§ **What the task asks**: Using the word "model" as the filter, copy each matching line from the records.

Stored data
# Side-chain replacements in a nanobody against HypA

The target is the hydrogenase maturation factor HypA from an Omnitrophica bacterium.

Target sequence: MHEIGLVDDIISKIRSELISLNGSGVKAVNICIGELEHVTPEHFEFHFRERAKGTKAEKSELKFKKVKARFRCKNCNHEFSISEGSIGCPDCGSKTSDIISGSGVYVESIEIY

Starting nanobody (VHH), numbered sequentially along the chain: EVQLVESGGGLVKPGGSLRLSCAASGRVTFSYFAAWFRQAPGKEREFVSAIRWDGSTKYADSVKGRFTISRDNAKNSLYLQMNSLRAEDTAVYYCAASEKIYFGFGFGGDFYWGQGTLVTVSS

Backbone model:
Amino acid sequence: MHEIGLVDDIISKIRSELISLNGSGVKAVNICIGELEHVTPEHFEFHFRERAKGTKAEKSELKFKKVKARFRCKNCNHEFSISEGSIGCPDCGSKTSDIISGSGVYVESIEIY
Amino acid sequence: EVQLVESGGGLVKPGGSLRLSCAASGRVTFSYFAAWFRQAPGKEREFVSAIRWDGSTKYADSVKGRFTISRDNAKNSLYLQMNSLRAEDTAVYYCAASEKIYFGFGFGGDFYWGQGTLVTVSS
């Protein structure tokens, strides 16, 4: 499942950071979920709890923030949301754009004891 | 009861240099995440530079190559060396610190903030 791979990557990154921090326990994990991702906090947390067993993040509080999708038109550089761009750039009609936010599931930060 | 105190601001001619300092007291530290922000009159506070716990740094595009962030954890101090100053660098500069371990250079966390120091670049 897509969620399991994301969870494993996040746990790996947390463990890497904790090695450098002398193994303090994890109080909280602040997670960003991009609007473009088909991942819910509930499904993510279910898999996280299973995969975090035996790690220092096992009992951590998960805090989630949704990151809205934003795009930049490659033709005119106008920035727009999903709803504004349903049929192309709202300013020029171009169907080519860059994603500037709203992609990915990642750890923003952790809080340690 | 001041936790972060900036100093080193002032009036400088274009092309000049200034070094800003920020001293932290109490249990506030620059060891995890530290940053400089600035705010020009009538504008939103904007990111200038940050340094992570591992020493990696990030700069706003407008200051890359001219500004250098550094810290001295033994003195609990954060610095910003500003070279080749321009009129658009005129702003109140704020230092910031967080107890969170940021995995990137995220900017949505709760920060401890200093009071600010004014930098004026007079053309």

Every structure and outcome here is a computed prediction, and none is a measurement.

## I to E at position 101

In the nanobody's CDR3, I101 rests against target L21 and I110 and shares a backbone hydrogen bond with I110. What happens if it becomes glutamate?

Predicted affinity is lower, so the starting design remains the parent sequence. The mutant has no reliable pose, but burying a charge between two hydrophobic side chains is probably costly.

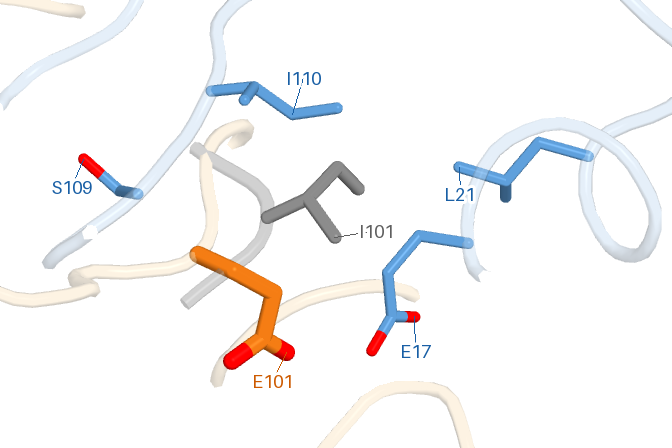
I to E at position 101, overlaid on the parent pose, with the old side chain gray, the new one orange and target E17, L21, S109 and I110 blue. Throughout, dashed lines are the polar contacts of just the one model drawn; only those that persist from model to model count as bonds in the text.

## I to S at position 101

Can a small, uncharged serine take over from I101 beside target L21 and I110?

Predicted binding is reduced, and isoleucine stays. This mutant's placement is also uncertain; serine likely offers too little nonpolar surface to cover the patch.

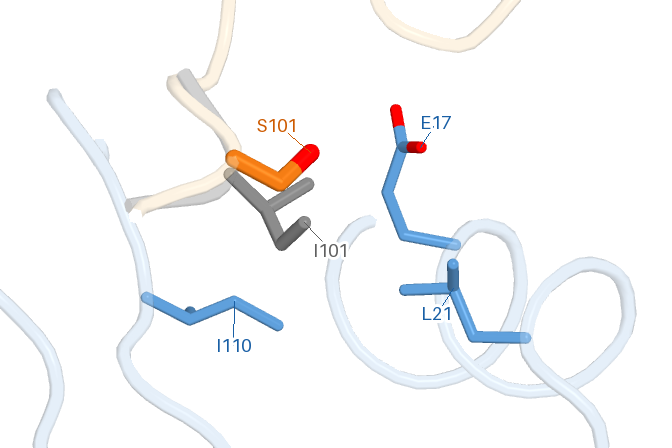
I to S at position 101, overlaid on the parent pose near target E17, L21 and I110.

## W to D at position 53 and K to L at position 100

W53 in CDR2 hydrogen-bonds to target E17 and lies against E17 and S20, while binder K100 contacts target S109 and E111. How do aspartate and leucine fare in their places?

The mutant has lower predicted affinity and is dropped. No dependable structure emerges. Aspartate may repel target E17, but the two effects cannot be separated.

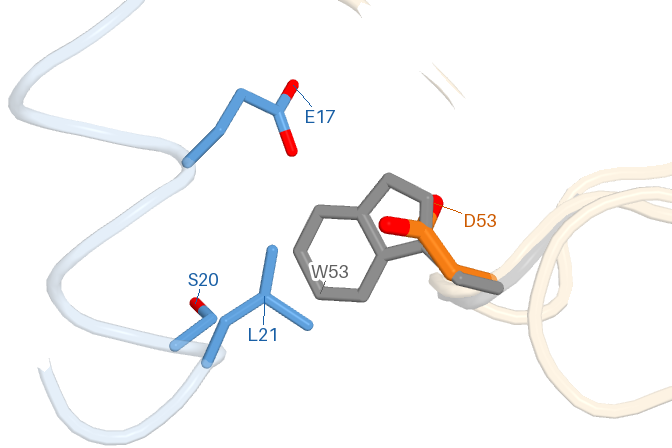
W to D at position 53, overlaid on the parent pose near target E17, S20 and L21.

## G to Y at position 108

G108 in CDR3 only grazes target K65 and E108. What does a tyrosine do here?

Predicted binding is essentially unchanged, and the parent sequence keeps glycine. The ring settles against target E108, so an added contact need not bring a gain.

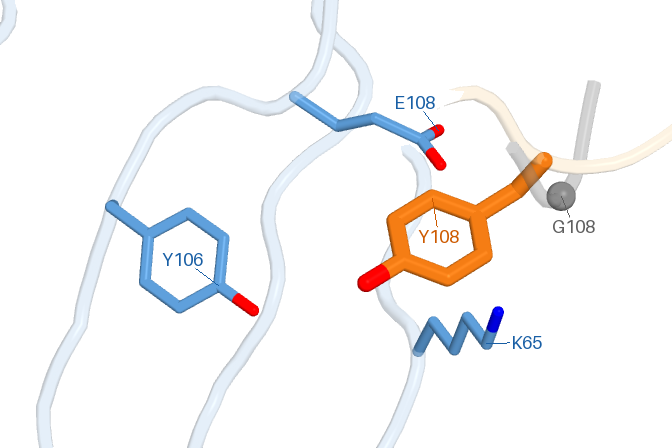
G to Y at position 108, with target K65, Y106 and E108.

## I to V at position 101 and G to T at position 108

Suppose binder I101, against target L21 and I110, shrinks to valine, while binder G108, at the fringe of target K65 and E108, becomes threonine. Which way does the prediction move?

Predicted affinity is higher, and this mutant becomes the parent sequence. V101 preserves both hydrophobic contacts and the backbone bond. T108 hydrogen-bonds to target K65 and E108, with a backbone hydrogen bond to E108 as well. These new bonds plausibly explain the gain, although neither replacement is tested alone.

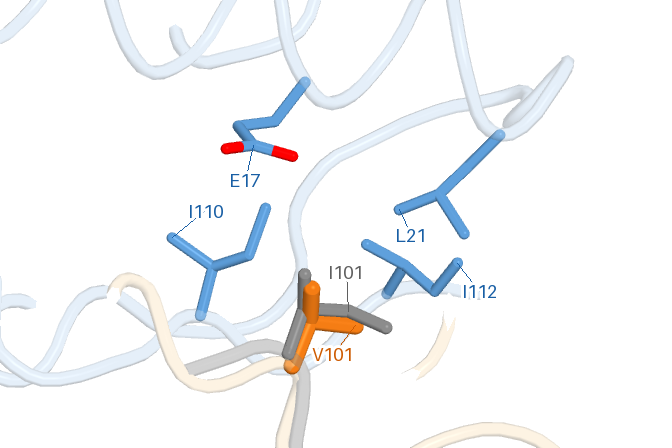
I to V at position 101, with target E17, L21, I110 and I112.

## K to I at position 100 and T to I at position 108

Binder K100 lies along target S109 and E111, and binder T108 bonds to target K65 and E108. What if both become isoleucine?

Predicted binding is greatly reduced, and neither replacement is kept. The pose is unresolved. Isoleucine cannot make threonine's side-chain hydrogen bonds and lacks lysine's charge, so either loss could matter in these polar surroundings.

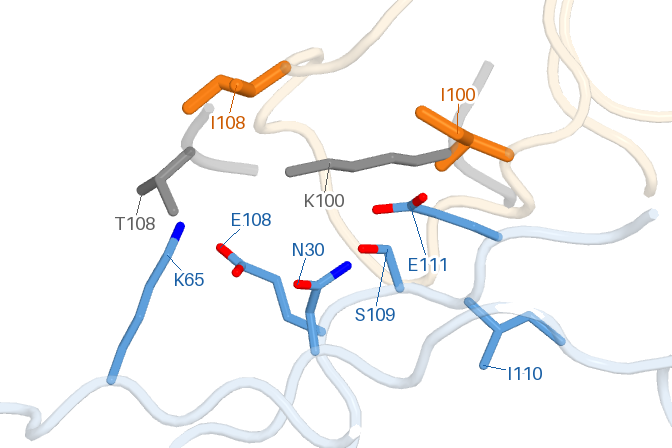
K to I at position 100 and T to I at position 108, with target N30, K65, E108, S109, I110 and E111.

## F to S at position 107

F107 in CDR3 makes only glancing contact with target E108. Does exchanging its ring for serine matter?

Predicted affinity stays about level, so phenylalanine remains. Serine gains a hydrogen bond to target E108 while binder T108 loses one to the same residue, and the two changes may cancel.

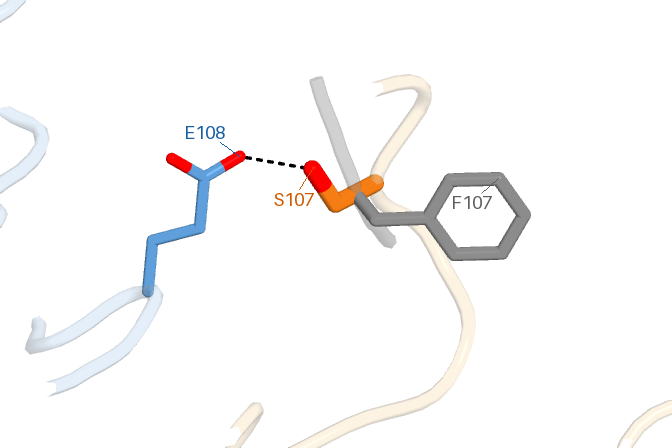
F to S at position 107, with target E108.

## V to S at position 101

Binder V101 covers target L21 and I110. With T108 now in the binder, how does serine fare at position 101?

§ **Solution**:
Backbone model:
I to E at position 101, overlaid on the parent pose, with the old side chain gray, the new one orange and target E17, L21, S109 and I110 blue. Throughout, dashed lines are the polar contacts of just the one model drawn; only those that persist from model to model count as bonds in the text.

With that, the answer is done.